Tandis qu’illusions et mensonges couvrent le chemin public, nous resterons de cette part discrète, intacte, qui tend les bras dans le silence agrandi de notre obstination. Tant de preuves accablantes laissent un pays d’avant saison exsangue qui ferme toute liberté à l’égard du réel.

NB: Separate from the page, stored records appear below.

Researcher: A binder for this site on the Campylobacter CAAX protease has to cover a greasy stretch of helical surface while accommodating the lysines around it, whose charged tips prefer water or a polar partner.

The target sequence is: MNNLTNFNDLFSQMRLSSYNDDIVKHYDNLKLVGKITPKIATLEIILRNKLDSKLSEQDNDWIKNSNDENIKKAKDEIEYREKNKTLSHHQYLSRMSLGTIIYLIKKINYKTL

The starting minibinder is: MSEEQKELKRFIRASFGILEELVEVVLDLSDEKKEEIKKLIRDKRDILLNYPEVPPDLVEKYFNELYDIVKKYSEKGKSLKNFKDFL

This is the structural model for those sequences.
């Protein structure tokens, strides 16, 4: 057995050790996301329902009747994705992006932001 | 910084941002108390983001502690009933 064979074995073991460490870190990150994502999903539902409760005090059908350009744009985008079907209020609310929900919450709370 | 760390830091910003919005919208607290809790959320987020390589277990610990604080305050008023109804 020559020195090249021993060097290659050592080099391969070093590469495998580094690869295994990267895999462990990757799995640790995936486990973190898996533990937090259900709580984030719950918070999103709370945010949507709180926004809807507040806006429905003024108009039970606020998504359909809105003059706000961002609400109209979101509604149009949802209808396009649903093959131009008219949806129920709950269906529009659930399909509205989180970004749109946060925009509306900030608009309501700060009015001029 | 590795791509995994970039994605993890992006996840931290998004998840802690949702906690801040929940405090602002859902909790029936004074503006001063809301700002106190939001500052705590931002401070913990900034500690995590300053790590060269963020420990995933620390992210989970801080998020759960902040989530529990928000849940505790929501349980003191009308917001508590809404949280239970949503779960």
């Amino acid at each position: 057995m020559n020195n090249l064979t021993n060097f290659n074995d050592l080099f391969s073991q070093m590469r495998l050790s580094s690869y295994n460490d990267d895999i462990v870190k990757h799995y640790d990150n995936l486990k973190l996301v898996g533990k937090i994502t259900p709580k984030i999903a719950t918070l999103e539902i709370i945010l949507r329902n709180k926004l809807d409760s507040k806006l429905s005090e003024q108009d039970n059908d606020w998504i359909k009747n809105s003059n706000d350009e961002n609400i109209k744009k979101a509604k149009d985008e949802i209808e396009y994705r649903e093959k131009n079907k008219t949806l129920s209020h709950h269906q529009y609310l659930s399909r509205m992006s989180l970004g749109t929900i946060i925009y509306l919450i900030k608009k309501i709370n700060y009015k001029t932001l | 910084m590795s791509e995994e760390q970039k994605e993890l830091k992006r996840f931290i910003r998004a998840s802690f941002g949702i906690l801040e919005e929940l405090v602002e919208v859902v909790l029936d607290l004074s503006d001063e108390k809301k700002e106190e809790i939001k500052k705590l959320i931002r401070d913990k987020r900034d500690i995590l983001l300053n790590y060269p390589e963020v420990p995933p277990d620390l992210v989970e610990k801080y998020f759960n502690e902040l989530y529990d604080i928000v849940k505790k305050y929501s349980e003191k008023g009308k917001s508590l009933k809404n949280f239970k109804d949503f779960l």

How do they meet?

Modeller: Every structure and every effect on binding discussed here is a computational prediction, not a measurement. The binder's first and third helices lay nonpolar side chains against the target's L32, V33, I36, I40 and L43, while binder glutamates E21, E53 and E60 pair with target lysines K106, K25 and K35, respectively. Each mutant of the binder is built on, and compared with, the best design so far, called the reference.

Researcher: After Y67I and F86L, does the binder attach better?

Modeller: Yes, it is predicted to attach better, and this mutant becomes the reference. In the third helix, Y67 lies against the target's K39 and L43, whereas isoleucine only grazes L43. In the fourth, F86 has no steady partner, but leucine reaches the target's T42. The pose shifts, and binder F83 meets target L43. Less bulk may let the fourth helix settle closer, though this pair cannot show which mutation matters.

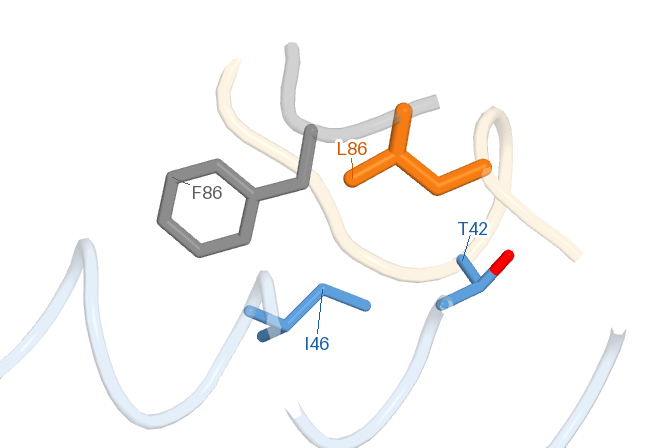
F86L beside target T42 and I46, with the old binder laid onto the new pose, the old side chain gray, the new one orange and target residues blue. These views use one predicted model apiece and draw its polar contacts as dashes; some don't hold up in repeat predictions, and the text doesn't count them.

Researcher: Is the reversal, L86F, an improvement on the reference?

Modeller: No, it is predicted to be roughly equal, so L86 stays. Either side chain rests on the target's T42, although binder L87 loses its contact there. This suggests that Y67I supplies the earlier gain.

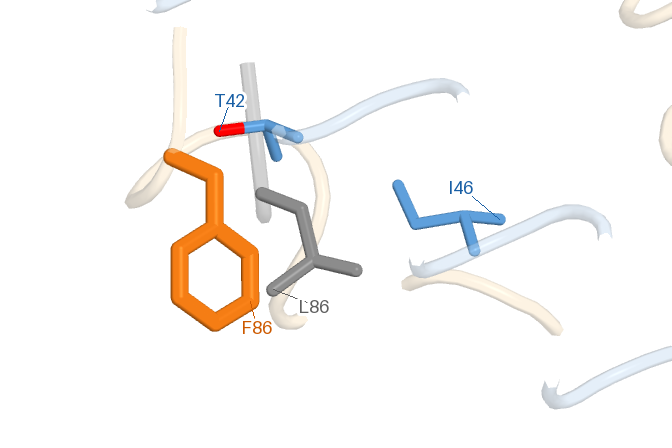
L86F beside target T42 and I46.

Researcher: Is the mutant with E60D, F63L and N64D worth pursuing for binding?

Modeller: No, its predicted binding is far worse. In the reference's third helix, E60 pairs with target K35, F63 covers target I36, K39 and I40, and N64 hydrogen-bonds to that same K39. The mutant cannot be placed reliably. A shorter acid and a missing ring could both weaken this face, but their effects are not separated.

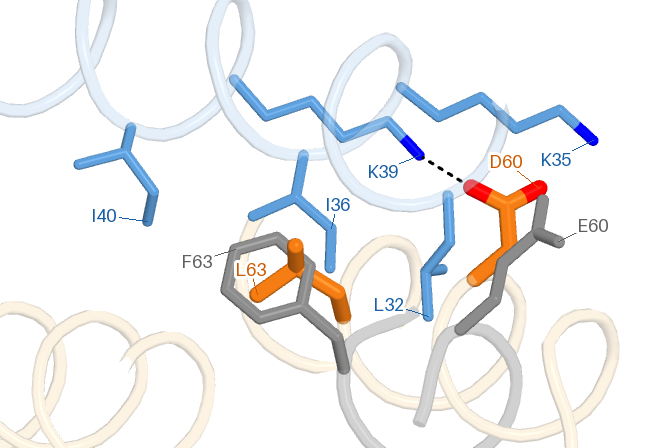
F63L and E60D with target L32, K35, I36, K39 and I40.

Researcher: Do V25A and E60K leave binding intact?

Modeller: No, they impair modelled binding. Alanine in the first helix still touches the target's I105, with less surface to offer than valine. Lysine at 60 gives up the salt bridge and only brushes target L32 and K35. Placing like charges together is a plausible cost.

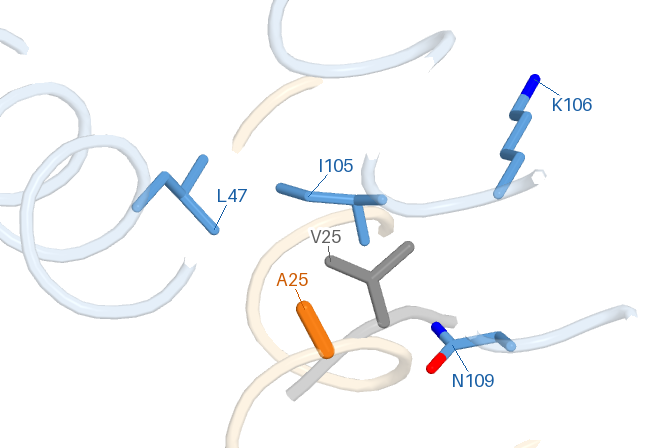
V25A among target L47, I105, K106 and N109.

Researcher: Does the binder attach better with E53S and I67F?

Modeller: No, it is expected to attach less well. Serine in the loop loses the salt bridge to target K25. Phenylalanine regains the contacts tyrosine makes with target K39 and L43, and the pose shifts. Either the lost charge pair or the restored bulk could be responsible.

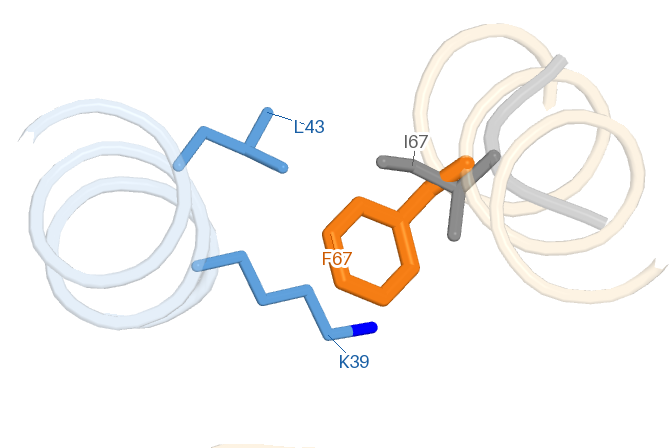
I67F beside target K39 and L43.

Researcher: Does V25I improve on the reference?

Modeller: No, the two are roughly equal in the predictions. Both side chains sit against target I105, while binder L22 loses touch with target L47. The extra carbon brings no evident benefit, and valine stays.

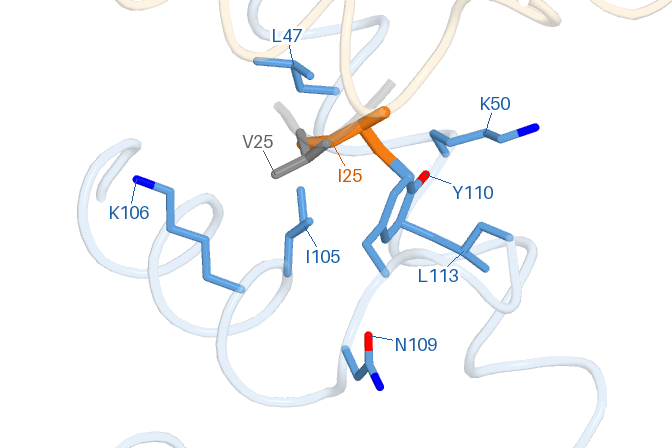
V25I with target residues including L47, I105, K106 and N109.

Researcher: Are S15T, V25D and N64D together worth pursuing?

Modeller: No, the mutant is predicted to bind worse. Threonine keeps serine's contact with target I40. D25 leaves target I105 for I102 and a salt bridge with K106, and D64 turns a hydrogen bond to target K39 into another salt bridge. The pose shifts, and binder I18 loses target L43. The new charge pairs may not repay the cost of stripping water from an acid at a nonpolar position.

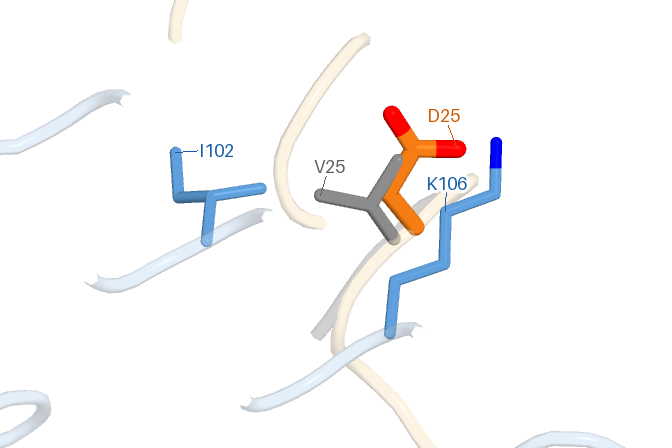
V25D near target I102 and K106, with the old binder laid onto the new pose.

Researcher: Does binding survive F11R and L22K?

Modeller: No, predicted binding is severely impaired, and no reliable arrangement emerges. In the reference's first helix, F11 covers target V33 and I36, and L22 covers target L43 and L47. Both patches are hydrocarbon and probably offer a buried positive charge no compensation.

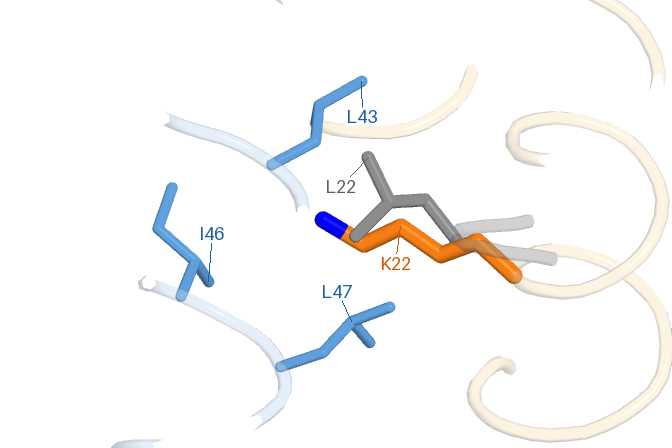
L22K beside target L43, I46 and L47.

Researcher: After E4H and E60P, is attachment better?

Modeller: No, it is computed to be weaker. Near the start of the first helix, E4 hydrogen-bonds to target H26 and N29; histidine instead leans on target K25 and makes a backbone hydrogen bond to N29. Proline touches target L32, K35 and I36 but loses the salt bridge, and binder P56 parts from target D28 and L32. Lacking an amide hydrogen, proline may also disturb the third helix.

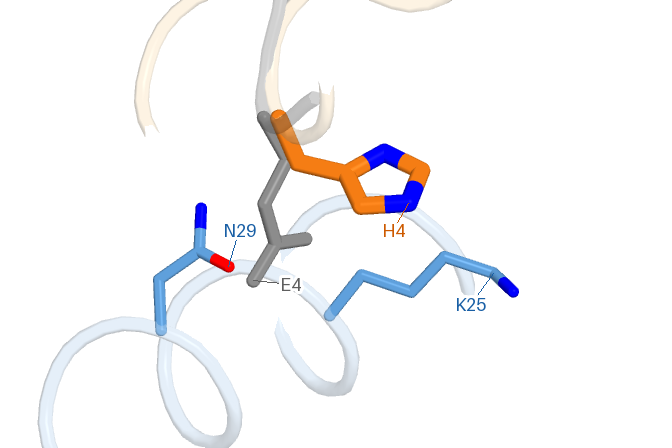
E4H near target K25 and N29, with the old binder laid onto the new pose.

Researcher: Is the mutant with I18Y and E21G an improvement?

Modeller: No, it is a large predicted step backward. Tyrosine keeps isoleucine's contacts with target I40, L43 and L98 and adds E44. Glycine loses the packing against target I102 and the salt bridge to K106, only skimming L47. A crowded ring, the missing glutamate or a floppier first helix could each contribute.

Clairvoyant, lucide – tels pourraient être deux adjectifs, parmi d’autres, qui définissent le geste de Jean-Marie Corbusier en filigrane de ce recueil. Au creux de la marche irréfragable de l’obscur, au creux de celle du temps, il est une certitude immuable : l’homme n’a pour perspective que la mort. Pourtant, une parole relève et exhausse cette vérité, qui n’est autre, pour le poète, que la parole du dénuement, de la prudence, de la sérénité. De temps en temps, le chant de l’alouette, opérant également comme motif de la légèreté, se pose sur le verbe de Corbusier. Celle-ci réunit autant la présence que la lutte contre les vents contraires.
Le titre de ce recueil, Ordonnance du réel, donne à méditer en profondeur. Il déplie, au fil des poèmes, ses divers champs sémantiques, ses réseaux de sens, ses échos conceptuels et incarnés. Ponctué de mots d’ordre (sans injonction toutefois), alimenté d’une certaine assertivité (sans prescription toutefois), ce recueil ne se clôt sur aucune temporalité finie ou absolue, mais sur l’intervalle, sur l’interstice des lèvres d’où sourd une soif de recherche, une soif inétanchable.